Stratégies opératoires
Traitement palliatif au stade initial de la paralysie
Le moyen le plus simple pour supprimer la diplopie est l’occlusion de l’œil paralysé, ou parfois celle de l’œil indemne ; mais il est toujours préférable, chaque fois que cela est possible, de faire alterner le sujet ou, mieux encore, de lui faire porter des prismes compensant la déviation strabique afin d’éviter la constitution de contractures musculaires.
À ce stade, le déséquilibre dû à la paralysie peut également être réduit de façon temporaire par l’injection de toxine botulique dans l’antagoniste homolatéral du muscle déficient ; si rien ne s’y oppose, elle est le traitement palliatif à préconiser [6]. En paralysant le muscle injecté :
• elle réduit, et parfois même annule, le déséquilibre oculomoteur dans le champ central du regard, ce qui permet souvent d’éliminer la diplopie et/ou le torticolis et de rétablir, sans attendre, l’usage de la vision binoculaire, au besoin avec l’adjonction d’une compensation prismatique ;
• elle évite que se développent des phénomènes secondaires de contracture de l’antagoniste homolatéral, si le sujet fixe de l’œil sain, ou du synergiste controlatéral, si le sujet fixe de l’œil atteint1 (cf. chapitre 3).
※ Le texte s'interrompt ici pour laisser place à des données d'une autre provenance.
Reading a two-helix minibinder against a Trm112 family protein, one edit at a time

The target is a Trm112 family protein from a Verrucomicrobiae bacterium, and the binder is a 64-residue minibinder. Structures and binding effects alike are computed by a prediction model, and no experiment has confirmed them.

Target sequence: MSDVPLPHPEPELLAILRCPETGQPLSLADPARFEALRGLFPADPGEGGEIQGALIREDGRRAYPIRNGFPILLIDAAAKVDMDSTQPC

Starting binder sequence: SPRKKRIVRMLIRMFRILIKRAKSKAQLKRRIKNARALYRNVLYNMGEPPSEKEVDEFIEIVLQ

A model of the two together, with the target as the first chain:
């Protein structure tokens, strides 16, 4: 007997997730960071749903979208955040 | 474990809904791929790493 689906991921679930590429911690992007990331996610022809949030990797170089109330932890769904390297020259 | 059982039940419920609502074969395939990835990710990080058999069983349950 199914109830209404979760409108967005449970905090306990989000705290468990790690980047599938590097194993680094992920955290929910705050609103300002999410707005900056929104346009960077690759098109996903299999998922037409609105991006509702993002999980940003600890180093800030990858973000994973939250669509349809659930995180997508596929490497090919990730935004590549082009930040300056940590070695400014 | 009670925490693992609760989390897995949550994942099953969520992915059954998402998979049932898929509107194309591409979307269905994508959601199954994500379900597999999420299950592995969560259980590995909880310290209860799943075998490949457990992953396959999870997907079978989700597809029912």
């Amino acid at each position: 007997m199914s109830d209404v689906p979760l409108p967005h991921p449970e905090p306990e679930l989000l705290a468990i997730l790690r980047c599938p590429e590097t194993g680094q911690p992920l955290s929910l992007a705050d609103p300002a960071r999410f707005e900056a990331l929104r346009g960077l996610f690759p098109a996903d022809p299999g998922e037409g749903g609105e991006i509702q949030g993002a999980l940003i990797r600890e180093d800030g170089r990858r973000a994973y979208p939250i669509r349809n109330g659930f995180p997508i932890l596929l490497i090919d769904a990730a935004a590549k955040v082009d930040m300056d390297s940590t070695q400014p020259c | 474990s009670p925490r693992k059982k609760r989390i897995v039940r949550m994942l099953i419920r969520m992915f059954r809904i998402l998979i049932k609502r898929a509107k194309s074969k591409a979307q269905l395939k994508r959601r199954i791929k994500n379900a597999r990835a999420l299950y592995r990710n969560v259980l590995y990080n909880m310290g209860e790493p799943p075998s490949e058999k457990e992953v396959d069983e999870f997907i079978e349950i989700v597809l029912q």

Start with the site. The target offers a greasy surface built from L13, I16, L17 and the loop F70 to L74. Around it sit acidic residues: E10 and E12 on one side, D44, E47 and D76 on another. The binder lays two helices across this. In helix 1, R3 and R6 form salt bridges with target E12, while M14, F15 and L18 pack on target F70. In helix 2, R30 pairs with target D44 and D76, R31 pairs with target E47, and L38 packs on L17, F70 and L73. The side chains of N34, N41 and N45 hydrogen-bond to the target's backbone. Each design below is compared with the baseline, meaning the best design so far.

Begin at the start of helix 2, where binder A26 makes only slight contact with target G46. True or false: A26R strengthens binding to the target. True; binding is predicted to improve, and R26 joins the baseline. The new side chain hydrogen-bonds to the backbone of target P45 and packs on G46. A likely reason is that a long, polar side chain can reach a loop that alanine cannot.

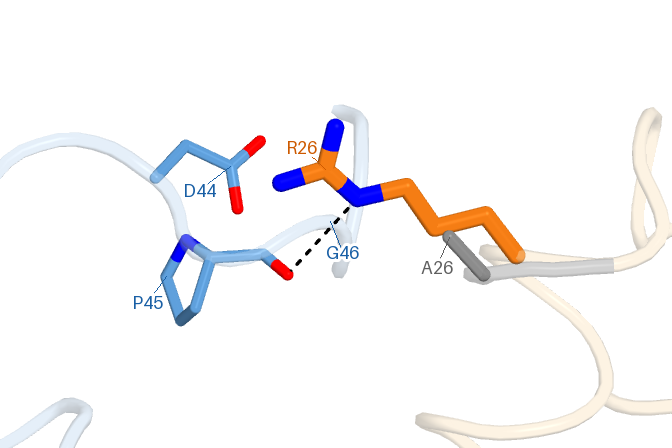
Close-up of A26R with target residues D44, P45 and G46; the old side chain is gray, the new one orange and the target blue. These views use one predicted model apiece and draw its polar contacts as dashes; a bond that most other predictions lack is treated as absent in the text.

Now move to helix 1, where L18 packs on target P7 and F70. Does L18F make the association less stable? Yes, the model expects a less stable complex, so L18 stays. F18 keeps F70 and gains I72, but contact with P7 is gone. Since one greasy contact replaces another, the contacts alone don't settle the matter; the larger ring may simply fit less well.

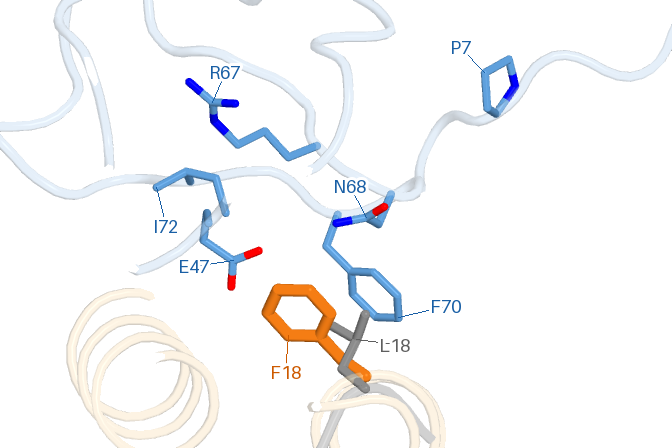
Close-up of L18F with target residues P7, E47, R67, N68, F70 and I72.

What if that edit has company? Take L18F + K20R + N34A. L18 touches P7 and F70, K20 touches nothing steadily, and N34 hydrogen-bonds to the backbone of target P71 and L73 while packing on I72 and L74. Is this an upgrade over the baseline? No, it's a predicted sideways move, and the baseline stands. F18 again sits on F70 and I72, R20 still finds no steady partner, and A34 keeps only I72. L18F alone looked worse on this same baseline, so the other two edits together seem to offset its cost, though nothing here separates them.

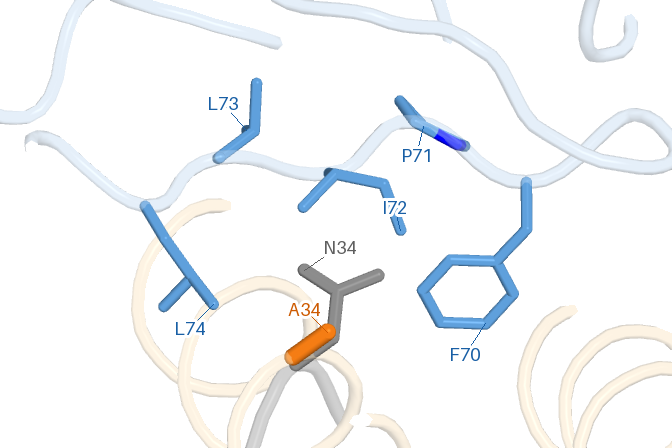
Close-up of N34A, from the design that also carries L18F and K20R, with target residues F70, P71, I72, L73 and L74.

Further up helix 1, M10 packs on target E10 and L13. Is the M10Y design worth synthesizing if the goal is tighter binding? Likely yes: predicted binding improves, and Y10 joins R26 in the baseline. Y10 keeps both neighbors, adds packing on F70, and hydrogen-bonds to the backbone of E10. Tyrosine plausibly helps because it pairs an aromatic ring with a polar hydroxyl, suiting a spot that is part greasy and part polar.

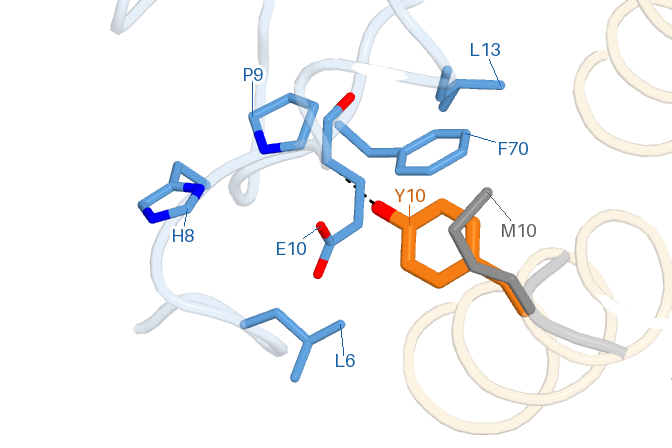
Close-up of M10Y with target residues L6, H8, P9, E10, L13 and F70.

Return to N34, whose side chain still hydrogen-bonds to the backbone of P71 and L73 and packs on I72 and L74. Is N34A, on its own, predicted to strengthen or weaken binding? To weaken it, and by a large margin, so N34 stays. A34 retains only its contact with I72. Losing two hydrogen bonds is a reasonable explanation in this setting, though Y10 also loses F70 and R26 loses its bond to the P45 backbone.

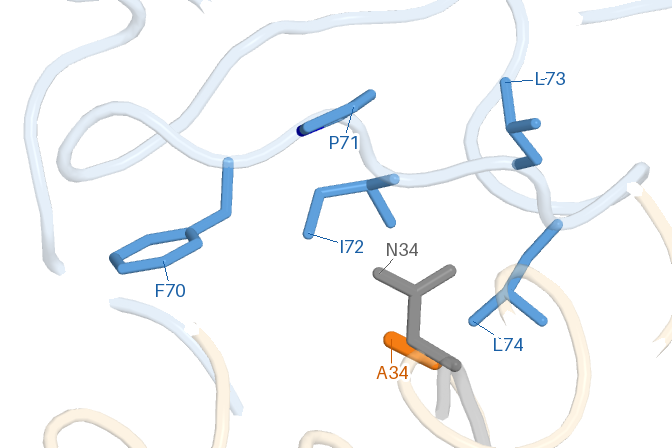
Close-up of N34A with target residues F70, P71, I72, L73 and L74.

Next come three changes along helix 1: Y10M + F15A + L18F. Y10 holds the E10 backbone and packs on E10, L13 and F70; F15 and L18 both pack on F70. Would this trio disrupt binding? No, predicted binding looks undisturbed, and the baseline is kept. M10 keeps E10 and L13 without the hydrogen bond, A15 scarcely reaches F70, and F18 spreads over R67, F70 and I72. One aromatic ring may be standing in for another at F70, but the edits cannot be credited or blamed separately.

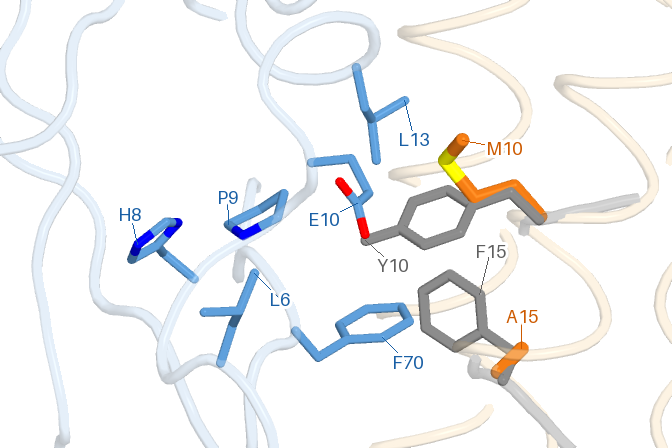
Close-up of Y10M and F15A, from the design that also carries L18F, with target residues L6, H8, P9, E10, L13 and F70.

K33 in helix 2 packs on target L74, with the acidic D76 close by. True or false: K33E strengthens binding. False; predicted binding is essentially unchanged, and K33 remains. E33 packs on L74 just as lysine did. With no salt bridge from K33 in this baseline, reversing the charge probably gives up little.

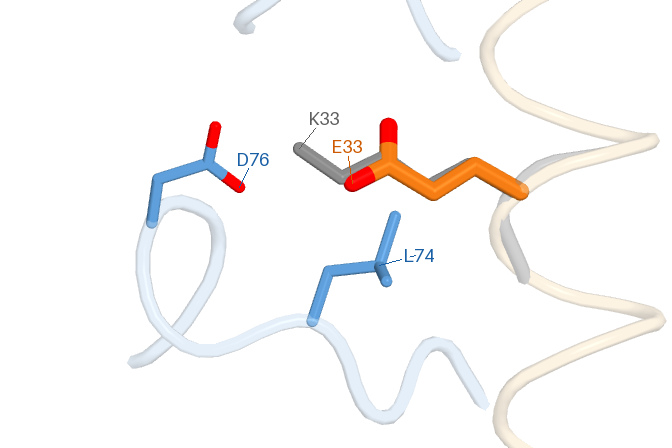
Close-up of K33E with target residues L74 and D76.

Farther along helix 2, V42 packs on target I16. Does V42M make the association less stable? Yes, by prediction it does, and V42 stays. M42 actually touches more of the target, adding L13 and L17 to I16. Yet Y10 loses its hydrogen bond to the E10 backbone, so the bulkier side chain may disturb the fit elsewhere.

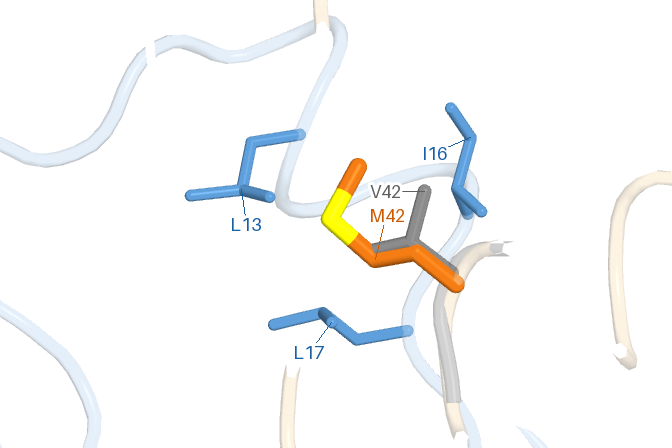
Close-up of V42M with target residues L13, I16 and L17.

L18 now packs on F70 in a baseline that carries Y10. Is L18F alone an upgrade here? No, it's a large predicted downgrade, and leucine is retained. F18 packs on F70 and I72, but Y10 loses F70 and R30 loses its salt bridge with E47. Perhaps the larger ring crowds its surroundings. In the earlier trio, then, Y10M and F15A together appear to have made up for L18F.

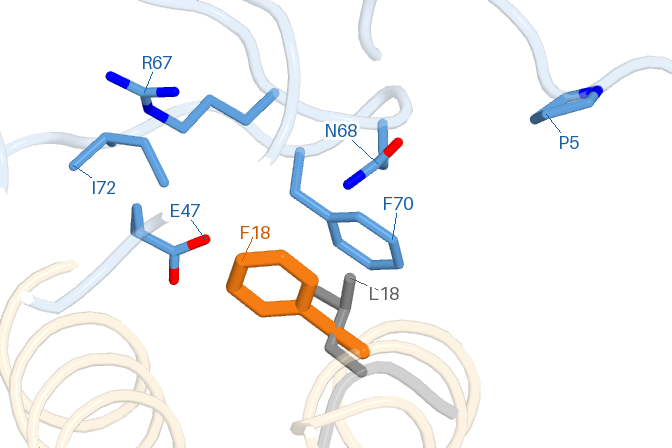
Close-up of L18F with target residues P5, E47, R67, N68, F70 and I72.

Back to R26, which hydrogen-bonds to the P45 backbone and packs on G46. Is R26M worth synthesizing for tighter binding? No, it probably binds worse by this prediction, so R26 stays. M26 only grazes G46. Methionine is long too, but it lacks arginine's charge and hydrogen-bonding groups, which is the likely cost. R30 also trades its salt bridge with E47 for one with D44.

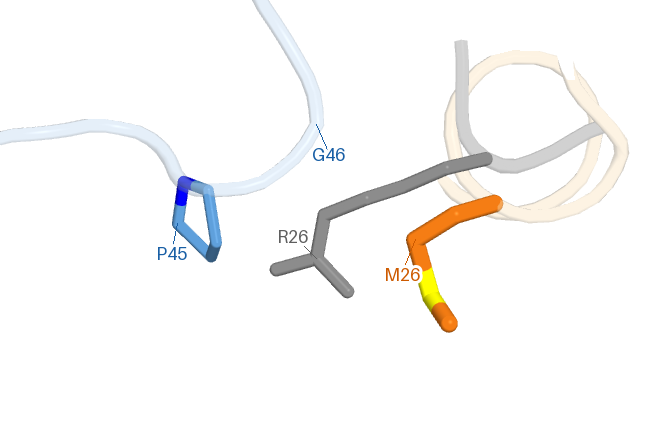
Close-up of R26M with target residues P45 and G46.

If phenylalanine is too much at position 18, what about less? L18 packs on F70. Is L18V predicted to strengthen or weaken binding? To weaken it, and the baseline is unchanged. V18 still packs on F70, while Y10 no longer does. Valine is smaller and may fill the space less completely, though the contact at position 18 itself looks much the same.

Traitement réparateur au stade des séquelles
Lorsque la paralysie cesse d’évoluer [7–10] et qu’il persiste un strabisme, il est le plus souvent possible et, partant, indiqué de le corriger chirurgicalement. Pour chaque cas particulier, il faut se demander :
• si une opération ou, au besoin, plusieurs opérations peuvent être utiles et, si oui, si elles sont possibles ;
• si le moment d’intervenir est arrivé ;
• si oui, quelle(s) intervention(s) il convient de pratiquer [11].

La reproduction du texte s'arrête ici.